[Extracted data entries]
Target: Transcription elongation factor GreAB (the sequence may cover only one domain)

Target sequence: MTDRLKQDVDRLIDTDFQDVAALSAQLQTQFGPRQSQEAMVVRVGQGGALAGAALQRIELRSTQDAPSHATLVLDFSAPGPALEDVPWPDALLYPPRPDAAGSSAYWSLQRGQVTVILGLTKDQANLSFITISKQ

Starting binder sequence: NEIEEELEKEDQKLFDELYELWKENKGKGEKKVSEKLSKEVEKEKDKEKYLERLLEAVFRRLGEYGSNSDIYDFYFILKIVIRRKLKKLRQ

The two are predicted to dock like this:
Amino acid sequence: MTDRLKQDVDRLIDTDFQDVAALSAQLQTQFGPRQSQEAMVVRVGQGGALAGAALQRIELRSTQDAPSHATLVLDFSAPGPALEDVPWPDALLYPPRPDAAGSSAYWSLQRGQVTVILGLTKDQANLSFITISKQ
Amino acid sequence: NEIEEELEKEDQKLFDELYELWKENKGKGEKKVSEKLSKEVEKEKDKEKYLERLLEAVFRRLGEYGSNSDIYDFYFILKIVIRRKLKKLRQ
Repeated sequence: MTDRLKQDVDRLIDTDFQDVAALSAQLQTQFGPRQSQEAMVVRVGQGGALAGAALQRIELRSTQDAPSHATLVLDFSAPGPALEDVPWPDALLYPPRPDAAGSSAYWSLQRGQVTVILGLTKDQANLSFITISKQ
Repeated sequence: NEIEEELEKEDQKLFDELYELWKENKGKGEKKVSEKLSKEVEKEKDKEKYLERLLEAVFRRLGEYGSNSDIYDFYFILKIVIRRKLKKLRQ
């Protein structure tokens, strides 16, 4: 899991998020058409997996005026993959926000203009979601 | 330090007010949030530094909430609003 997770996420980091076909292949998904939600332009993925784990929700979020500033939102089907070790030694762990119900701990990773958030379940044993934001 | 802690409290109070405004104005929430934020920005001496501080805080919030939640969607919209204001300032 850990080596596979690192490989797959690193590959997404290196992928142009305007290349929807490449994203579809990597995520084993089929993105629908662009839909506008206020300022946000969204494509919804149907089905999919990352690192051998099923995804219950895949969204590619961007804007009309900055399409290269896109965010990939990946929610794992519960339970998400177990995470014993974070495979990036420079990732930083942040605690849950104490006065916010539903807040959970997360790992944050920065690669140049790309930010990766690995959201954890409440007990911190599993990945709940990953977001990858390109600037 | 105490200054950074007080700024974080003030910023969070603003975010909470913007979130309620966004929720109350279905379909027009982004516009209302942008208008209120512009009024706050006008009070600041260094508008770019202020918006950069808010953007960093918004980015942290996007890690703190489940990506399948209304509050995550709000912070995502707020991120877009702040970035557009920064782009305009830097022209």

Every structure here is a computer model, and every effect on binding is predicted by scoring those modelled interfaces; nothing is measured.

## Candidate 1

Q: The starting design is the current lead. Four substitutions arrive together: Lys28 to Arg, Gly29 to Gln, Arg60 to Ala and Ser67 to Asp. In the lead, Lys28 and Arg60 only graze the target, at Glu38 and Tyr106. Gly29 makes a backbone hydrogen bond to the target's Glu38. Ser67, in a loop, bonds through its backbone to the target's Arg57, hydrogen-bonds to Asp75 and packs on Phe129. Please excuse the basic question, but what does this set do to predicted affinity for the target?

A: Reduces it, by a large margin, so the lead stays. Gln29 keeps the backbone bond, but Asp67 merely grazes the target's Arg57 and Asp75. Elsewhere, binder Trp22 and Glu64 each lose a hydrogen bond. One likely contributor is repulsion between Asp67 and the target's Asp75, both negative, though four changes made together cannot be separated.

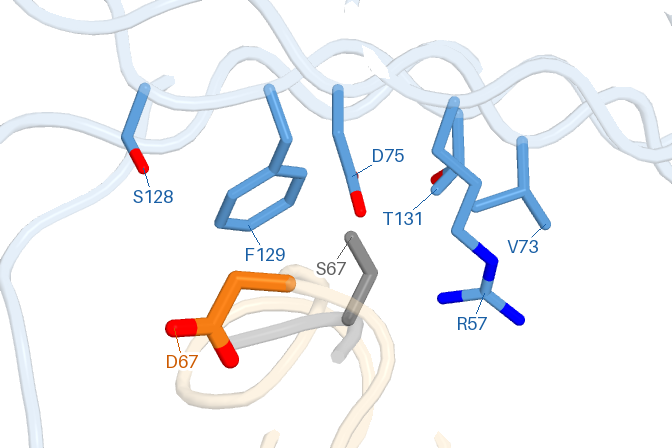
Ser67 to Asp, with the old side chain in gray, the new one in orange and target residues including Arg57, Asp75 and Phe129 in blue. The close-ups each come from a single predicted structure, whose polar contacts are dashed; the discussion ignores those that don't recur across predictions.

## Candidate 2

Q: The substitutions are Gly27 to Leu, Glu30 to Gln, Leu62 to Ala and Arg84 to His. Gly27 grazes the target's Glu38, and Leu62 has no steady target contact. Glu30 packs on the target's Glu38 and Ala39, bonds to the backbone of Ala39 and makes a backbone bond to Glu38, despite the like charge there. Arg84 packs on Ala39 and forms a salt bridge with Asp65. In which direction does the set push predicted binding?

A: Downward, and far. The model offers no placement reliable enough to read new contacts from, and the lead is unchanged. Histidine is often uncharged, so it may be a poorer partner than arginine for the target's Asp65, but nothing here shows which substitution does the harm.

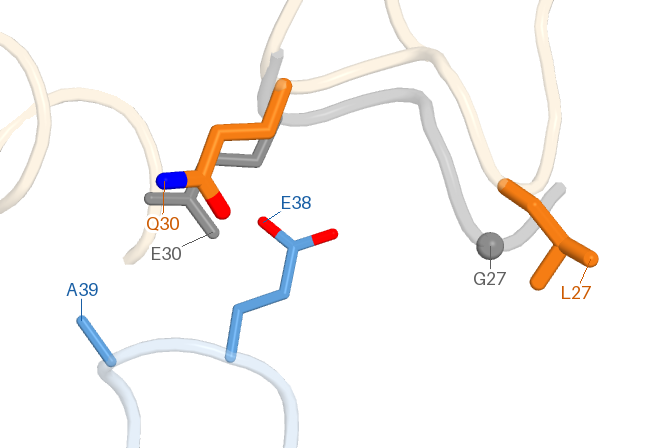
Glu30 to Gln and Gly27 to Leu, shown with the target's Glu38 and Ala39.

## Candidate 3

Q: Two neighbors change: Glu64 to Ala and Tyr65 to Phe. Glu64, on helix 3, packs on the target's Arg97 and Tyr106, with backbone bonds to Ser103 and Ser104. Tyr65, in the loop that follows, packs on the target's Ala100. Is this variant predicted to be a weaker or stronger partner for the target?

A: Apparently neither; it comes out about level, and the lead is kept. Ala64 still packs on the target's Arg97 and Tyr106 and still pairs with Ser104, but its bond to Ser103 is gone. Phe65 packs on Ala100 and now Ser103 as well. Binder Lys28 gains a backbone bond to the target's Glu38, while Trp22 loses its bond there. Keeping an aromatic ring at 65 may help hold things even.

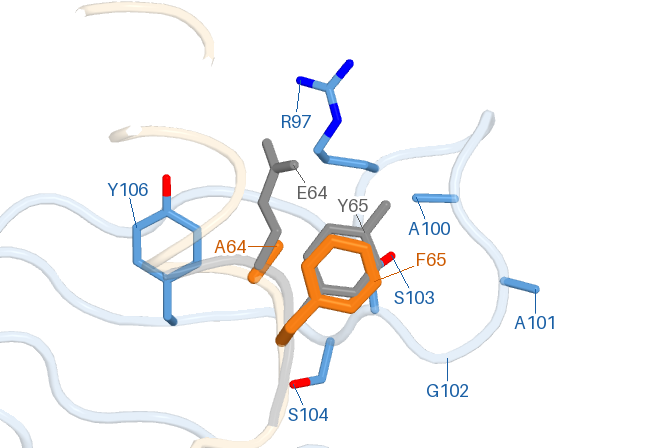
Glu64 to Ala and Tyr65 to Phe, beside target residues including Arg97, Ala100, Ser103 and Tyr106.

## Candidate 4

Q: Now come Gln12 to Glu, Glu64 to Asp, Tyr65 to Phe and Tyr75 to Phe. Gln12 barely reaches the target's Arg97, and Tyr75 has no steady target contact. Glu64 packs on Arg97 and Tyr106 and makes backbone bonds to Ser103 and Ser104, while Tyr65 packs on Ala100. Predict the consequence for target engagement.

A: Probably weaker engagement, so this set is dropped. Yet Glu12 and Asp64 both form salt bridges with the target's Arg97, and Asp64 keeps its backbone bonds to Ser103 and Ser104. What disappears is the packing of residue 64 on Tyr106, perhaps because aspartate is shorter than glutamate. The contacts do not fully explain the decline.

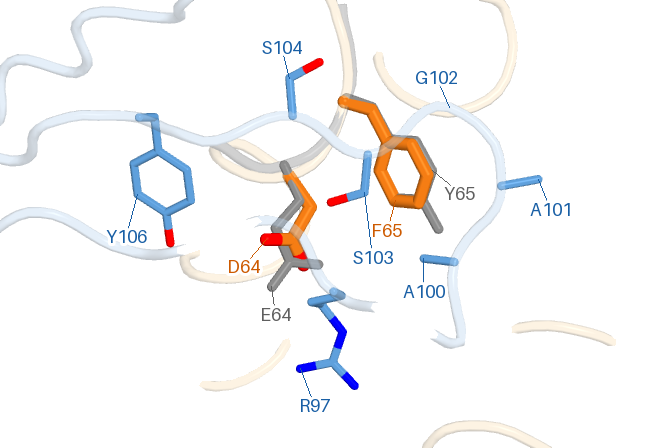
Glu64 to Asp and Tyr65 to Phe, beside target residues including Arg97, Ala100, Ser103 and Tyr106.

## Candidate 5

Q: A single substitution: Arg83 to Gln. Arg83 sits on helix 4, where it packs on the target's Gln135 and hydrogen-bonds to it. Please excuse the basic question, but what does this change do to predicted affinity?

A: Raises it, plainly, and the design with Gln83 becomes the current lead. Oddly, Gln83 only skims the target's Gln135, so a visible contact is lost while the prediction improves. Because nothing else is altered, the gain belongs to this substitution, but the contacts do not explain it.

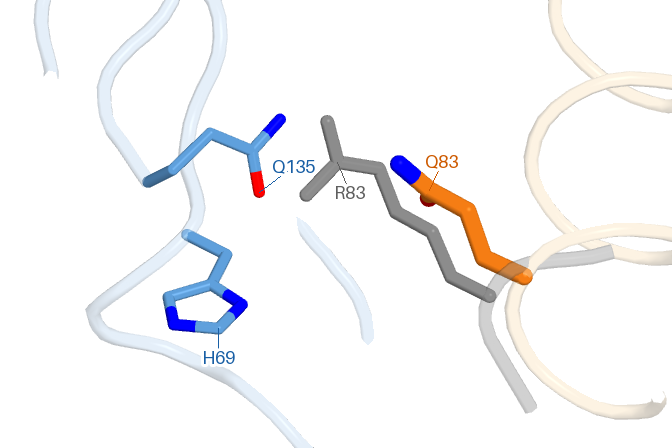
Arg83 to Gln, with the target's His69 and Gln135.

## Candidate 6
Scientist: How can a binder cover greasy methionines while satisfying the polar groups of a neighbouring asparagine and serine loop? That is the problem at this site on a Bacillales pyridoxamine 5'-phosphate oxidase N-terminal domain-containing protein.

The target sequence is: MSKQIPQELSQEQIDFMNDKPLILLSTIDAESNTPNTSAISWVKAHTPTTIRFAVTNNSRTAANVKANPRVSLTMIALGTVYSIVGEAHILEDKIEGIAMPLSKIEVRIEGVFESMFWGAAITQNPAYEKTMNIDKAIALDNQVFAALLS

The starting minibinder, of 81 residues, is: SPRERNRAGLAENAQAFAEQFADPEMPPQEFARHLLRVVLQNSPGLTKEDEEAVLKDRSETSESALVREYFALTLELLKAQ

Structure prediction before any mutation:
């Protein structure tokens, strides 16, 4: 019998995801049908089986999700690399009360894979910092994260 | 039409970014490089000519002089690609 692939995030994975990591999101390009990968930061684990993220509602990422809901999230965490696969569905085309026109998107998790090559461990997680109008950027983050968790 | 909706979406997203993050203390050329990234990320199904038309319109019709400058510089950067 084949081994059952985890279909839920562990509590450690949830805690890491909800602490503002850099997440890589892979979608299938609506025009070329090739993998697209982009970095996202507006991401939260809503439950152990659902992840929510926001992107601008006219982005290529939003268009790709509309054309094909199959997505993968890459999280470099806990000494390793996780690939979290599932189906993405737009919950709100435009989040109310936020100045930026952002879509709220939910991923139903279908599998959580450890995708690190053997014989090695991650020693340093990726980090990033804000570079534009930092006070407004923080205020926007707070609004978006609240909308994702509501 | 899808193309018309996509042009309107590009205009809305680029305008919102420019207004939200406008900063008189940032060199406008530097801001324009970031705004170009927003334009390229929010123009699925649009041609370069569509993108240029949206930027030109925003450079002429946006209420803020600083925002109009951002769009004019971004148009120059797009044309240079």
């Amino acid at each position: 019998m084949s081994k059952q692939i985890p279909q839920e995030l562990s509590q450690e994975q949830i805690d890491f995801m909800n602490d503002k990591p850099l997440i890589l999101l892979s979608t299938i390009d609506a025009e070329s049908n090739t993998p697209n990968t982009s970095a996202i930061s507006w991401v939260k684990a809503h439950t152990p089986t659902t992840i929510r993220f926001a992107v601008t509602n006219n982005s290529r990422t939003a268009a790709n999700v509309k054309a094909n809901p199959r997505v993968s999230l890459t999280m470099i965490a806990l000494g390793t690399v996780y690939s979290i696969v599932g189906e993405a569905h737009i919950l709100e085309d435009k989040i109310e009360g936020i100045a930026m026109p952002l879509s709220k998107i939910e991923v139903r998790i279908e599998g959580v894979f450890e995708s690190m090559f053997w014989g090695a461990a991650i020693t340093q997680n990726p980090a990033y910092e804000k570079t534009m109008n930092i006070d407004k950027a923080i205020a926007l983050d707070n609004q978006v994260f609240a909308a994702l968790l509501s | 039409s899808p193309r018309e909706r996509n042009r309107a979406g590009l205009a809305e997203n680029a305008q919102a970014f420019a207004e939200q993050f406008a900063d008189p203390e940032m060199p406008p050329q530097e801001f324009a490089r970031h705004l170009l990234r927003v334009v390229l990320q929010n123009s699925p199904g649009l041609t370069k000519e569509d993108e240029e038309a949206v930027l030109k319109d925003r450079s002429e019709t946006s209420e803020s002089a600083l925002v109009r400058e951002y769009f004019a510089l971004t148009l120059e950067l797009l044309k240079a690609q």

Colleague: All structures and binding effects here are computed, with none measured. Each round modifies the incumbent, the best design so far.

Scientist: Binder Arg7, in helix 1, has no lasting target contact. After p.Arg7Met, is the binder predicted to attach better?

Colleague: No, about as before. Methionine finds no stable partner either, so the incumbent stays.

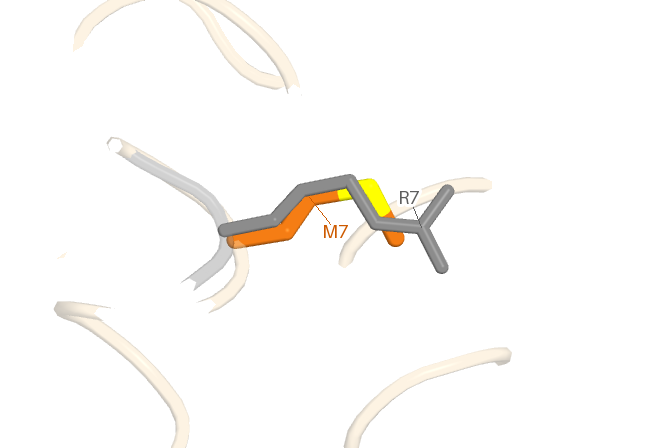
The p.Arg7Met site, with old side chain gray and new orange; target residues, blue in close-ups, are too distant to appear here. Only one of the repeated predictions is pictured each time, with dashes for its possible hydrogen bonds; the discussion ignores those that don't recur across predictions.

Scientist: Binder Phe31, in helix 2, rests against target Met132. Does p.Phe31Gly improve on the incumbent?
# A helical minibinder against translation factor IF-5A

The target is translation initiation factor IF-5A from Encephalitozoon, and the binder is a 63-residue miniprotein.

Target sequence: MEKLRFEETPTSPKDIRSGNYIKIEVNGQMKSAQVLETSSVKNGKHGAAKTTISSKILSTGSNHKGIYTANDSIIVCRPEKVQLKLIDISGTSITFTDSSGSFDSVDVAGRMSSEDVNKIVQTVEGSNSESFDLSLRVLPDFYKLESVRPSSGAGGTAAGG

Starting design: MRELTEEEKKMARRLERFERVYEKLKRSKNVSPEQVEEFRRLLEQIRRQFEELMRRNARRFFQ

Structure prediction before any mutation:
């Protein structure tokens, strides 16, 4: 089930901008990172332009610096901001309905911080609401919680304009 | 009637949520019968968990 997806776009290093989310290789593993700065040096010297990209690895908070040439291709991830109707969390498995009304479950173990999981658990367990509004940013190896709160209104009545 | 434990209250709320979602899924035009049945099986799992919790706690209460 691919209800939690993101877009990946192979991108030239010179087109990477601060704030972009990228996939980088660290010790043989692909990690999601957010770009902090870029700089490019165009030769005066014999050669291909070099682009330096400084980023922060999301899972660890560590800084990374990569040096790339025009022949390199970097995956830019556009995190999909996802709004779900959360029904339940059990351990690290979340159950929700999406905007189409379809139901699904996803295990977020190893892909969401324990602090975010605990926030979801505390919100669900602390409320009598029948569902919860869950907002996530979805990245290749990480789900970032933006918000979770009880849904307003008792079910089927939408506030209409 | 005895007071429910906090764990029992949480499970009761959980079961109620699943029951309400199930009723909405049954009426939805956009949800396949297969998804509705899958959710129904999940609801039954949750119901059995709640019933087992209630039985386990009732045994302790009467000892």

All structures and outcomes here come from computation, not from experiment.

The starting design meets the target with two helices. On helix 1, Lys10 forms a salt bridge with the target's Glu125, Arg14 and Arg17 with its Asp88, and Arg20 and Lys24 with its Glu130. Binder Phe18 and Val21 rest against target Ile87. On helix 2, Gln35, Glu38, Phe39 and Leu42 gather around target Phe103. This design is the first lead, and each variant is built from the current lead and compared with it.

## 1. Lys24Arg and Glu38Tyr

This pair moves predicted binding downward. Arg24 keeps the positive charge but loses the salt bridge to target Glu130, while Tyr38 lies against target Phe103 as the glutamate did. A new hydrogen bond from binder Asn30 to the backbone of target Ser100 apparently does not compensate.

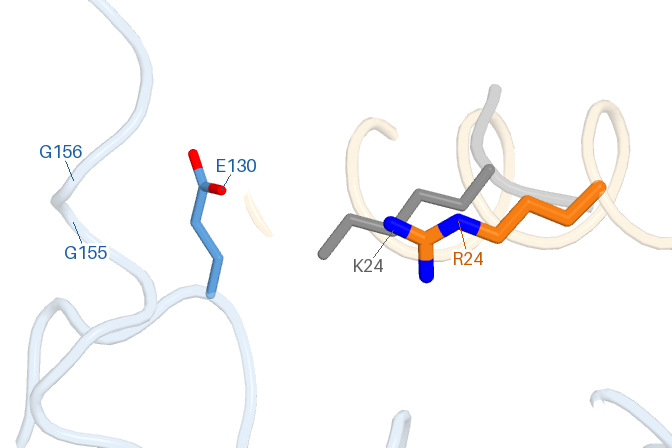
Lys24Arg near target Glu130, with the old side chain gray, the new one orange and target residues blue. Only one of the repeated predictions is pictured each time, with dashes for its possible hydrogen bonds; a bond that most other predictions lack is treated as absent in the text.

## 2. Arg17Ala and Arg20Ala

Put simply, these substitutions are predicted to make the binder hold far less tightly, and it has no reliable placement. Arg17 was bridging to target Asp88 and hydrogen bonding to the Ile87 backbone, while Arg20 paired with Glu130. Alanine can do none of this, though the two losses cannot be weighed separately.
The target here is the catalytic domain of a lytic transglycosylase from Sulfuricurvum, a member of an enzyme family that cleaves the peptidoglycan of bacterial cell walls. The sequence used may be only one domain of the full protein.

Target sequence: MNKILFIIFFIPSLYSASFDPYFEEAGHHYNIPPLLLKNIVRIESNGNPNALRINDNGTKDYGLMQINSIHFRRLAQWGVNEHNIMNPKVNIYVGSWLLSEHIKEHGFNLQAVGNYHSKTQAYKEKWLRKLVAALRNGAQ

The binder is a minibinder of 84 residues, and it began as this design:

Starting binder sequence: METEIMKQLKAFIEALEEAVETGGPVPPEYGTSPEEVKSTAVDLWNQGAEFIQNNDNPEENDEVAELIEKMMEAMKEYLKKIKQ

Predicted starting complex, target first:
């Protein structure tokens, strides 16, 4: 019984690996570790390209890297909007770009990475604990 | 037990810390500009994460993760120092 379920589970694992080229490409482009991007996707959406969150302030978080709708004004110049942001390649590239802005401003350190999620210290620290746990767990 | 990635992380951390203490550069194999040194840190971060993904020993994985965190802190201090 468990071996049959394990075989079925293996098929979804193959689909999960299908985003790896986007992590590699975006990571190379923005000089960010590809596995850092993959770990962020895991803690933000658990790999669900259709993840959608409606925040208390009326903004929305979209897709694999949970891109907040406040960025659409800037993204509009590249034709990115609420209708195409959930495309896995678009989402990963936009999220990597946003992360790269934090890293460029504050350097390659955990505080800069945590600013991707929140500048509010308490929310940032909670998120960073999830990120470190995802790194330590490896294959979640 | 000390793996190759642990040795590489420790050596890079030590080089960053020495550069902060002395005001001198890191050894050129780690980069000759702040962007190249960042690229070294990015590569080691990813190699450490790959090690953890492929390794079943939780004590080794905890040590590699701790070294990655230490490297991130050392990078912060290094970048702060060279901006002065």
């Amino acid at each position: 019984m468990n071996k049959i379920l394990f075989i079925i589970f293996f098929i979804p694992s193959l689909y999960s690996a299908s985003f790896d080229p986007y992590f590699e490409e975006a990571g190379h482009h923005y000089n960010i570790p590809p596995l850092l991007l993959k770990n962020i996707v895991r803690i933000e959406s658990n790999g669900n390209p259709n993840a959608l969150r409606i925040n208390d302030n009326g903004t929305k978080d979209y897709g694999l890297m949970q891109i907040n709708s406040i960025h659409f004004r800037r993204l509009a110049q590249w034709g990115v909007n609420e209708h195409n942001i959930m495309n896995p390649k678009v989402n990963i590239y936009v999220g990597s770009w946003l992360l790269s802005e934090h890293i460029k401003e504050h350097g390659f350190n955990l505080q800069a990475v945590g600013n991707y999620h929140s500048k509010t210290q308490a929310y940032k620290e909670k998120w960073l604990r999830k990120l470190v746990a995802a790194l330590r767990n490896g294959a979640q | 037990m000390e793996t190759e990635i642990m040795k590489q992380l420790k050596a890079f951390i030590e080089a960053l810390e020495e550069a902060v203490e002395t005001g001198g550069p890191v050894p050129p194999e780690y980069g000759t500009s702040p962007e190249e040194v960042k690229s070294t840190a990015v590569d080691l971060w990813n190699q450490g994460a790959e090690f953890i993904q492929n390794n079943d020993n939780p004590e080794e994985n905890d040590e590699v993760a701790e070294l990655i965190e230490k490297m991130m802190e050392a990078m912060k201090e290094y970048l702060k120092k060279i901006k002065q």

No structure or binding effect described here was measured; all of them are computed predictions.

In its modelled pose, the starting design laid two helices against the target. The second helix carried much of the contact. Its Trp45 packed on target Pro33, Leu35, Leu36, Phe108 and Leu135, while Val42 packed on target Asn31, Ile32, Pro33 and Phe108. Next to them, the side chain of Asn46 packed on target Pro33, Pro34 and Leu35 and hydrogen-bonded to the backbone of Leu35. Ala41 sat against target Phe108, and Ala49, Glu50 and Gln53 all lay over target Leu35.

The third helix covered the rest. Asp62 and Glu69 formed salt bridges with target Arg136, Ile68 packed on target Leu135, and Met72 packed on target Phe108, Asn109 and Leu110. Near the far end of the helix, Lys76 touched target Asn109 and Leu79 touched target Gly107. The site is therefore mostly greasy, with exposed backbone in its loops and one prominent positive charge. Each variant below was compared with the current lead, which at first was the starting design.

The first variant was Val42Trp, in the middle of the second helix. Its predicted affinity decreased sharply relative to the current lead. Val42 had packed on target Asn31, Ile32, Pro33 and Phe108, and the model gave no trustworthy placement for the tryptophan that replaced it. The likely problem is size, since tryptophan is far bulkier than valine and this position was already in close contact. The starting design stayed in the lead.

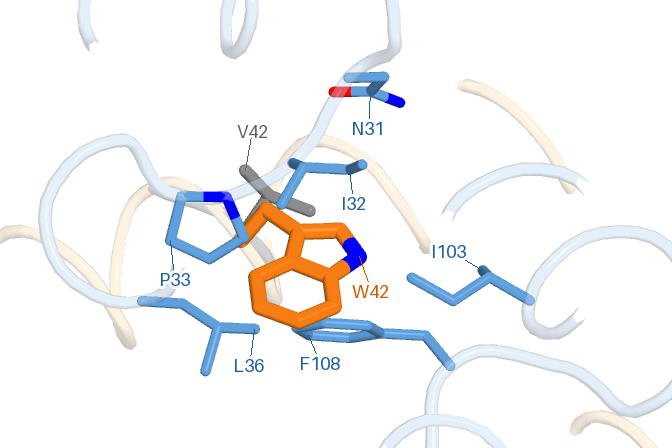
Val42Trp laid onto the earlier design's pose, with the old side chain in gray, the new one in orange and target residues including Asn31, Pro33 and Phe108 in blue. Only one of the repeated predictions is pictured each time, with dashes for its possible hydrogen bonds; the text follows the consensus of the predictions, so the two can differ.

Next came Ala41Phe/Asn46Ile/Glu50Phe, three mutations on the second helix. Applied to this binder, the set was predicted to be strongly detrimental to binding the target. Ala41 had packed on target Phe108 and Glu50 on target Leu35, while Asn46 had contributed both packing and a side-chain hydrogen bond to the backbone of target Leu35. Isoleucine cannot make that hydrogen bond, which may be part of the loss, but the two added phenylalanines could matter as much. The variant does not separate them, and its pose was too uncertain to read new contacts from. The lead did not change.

[Your task]: State how many lines of the records contain the word "minibinder". Give that number alone.

[Exercise result]: 3